在这梦境的石洞中,许多醒着的时候不敢承认的东西,都变得容易承认了。
堂堂南天杨家的金丹期修士,曾经那样高高在上,目中无人的人物……
如今却在他的身下婉转承欢,眸光潋滟,娇声入骨。
这种反差,是任何一个男子都无法拒绝的。
最荒唐的是……杨素竟是那人的亲姑姑!
那是一种比肉体欢愉更强烈的满足,一种从骨子里透出来的征服感。
可后来呢?
后来杨素开始主动示弱,在他耳边说那些温柔的话。
一切都渐渐变了味。
陈阳脑海中那些发泄放纵的念头,不知什么时候逐渐收敛了起来。
陈阳皱起了眉头,不愿再往下想。
“算了。

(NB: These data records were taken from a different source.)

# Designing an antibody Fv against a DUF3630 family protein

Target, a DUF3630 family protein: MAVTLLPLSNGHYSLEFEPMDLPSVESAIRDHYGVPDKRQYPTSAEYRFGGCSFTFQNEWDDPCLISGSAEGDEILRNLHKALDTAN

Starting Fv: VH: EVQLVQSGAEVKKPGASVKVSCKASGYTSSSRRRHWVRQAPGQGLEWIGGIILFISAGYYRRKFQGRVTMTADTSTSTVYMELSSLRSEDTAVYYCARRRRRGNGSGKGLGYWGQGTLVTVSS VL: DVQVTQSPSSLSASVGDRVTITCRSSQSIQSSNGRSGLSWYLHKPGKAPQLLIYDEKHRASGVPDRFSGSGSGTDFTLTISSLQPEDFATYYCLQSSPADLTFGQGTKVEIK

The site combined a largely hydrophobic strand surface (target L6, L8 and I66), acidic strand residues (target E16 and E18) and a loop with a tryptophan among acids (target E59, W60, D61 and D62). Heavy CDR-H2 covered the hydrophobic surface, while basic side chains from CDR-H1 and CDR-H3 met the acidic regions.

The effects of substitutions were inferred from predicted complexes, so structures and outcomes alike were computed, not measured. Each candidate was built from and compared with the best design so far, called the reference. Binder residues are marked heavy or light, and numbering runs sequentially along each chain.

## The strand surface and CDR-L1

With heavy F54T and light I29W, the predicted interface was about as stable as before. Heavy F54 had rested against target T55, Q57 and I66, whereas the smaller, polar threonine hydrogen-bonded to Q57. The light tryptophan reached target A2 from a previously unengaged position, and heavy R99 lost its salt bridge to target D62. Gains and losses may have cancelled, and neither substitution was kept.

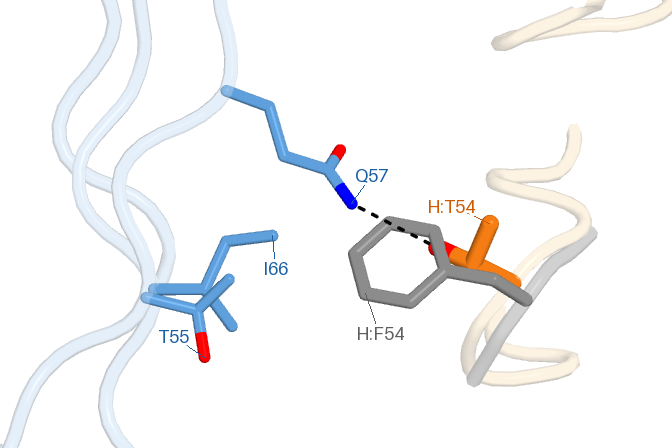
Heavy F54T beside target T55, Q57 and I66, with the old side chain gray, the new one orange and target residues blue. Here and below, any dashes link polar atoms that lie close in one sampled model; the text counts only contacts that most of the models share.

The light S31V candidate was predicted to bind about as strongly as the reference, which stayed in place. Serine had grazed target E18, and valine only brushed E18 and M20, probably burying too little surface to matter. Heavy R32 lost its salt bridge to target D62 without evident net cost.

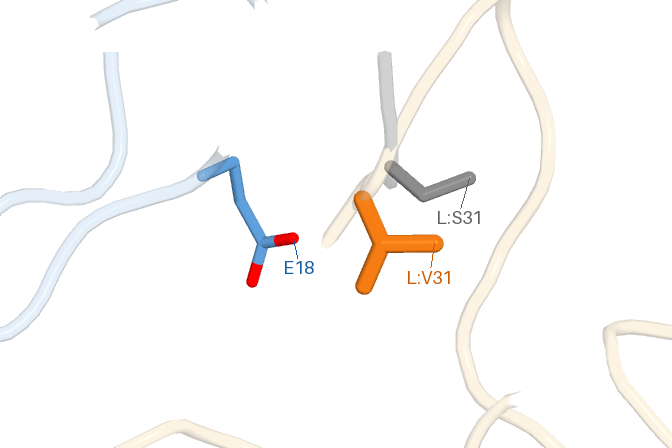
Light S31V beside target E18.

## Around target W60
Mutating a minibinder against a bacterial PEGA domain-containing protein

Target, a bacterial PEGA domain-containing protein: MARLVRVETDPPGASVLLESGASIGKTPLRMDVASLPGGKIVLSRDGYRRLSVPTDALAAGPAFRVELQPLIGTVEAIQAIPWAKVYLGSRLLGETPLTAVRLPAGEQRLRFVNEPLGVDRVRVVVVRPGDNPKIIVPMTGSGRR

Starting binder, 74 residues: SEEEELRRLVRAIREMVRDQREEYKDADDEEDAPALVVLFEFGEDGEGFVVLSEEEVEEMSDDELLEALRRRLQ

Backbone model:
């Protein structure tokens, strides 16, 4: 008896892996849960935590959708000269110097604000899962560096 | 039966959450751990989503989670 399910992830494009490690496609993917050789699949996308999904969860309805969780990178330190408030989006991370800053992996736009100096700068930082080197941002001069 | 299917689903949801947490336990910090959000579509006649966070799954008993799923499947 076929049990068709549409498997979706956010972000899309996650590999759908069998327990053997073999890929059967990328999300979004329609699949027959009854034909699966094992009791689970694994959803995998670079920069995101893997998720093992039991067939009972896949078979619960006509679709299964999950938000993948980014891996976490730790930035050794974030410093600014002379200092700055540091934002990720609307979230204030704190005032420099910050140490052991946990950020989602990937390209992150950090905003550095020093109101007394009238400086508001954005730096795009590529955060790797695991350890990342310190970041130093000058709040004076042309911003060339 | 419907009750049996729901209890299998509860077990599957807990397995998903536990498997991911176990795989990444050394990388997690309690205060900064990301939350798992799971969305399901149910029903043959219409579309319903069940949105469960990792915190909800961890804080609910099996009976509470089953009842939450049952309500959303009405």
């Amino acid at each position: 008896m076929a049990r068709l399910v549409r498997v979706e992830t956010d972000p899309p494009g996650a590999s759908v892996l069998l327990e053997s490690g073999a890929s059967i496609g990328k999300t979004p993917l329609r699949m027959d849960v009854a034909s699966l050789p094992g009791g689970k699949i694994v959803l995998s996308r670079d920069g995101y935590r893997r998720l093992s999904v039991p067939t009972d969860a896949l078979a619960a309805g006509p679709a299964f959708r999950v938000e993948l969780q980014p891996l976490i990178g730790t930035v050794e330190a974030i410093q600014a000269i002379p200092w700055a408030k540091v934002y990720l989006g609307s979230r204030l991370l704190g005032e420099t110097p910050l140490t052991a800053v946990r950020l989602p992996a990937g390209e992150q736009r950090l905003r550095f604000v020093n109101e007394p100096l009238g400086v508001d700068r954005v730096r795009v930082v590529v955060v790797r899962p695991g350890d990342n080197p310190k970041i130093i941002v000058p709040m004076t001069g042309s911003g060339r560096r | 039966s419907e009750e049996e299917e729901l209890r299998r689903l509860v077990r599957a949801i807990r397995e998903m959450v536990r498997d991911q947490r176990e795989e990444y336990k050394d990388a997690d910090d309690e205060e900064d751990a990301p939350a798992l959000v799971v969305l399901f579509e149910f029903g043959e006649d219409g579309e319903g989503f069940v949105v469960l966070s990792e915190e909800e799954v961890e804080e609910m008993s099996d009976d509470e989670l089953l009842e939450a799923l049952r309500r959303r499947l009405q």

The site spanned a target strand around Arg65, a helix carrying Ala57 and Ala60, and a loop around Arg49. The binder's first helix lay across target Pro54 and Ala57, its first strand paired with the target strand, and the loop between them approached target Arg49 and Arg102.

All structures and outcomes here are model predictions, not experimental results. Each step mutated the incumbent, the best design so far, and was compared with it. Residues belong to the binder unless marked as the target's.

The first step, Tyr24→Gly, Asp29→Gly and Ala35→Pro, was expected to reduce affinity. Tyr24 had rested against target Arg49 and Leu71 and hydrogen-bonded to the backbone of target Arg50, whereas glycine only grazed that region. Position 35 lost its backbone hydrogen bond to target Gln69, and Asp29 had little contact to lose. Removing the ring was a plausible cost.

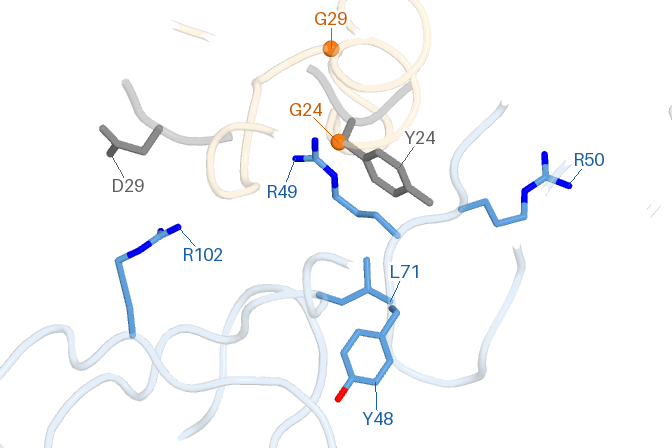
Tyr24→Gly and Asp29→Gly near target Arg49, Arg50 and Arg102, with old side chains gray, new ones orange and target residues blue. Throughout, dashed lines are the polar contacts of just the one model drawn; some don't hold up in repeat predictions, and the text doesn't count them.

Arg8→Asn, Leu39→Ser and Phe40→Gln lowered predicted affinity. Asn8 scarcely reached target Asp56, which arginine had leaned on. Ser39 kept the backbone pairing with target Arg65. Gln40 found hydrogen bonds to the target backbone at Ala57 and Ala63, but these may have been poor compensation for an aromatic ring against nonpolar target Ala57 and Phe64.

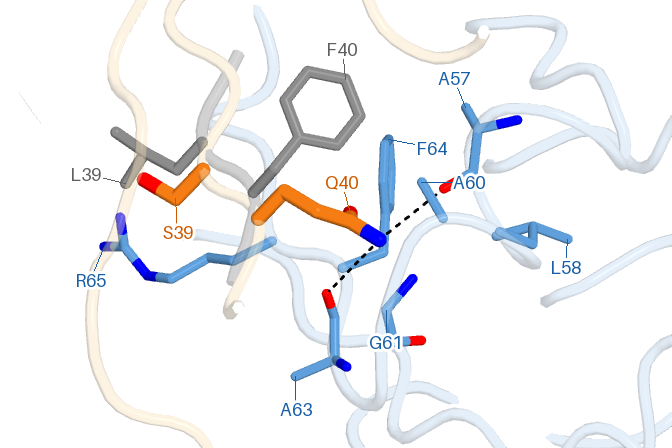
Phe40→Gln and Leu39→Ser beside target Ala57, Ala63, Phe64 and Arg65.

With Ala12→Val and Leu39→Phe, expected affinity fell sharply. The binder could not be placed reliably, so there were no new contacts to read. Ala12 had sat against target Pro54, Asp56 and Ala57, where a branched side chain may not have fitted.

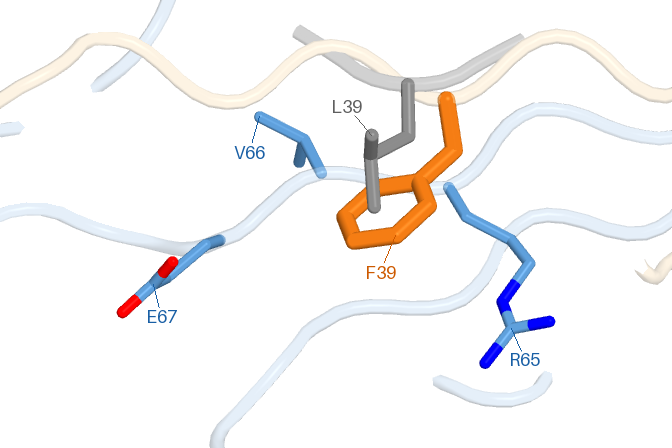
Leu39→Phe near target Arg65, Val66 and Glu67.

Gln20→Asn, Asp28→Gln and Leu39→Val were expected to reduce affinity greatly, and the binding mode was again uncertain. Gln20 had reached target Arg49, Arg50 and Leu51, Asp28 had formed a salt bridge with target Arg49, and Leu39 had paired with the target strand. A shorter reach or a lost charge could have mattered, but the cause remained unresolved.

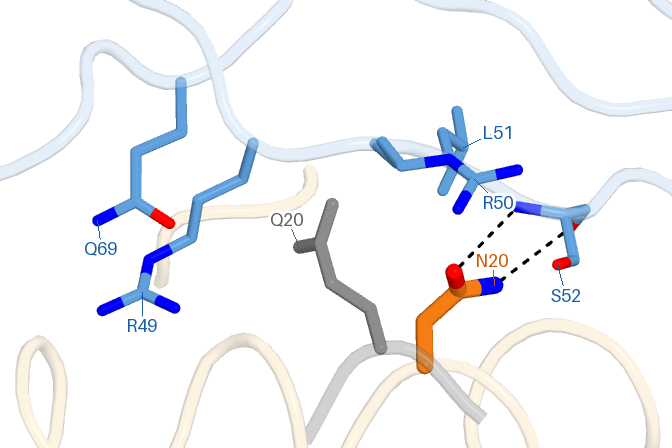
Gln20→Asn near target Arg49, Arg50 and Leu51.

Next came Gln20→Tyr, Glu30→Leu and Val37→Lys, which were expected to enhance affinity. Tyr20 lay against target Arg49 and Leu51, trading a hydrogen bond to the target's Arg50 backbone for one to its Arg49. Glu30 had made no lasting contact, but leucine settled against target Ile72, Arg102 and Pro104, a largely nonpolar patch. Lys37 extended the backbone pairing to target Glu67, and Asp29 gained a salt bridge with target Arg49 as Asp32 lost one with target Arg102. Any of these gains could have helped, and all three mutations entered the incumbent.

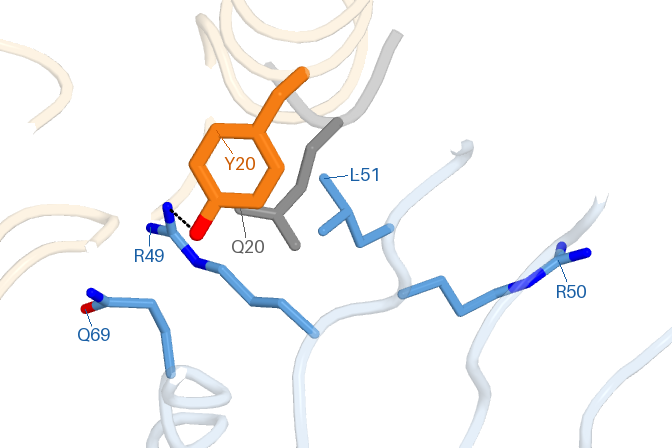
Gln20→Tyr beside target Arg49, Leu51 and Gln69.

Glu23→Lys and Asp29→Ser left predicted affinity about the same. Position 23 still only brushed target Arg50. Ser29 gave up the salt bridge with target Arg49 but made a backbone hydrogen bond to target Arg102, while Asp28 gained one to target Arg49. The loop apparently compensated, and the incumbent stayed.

”他甩了甩头,把这些纷乱的思绪暂且压下。
说到底,他今天坐在这里,说这些话,还是因为那股子炫耀之心。
结丹。
明天他就要凝结自己的金丹了。
虽然对于东土的修士来说,结丹期也算不上什么了不起的境界,搁在那些大宗门里也就是个长老的水准。
可对于一步步走来的陈阳来说,这已经是登天的造化了。
更何况……
如今他已经是东土大宗,天地宗的丹师,一旦有金丹修为加持,丹气滋润,丹道必然更上一层楼。
到时候必能冲击主炉!
想到这里,陈阳挺了挺腰板,语气又硬气了起来:
“赵嫣然,你知不知道,我如今已经是东土大宗的丹师了。”
“天地宗,你听过没有?在整个东土丹道的执牛耳者!”
“我陈阳……如今也有了自己的门路,自己的仙缘,不需要你的丹药了,你的灵石了,哈哈哈……”
他说着说着,忽然停住了。
他大口大口地喘了几口气,胸口的起伏越来越急促,像是刚刚跑完了几十里山路。
“怎么回事?”他抬起手来看了看自己的手掌,又摸了摸自己的脸,“我怎么……有些累?”
这让他心里困惑不已。
他是在梦里,梦里怎么还会觉得劳累?
他分明躺在床铺上睡得好好的,可此刻站在这个虚幻的山洞里,他竟然感到一阵实实在在的倦乏,像是好几天没有合眼了一样。
这困乏感不是今天才有的。
这几日每天醒来之后都会觉得困,脑袋沉甸甸的。
起初他以为是夜里操劳的缘故,便没有放在心上。
可如今入了梦,那股困乏竟然也跟着进了梦,像是烙印在魂魄上的东西,走到哪里都甩不掉。
他正琢磨着,一阵哗哗的水声忽然传进了耳朵。
陈阳循声低下头去。
他看见水池里正在翻涌。
之前他就发现,外面瀑布的水流,会洒进山洞里,冲击到外面的岩石上,然后反涌进来。
只是这一次,进来的水流有点大。
陈阳惊了一下,感觉不对劲。
池水翻滚着,清澈透明,咕嘟咕嘟地冒着气泡。
尤其是这一次,水里有了不一样的东西。
金光。
一点一点的金光,跟随着瀑布翻涌上来。
起初只是零星的几粒,像是被搅碎了的金箔,随着水流旋转着浮上水面。
到后来金光越来越多,密密麻麻的,把整个池水都染成了一片金色。
陈阳凑近了去看。
水面上漂浮着不计其数的细小颗粒,每一粒都只有沙子大小,通体金黄,璀璨夺目,在水波中漾出一圈柔和的光晕。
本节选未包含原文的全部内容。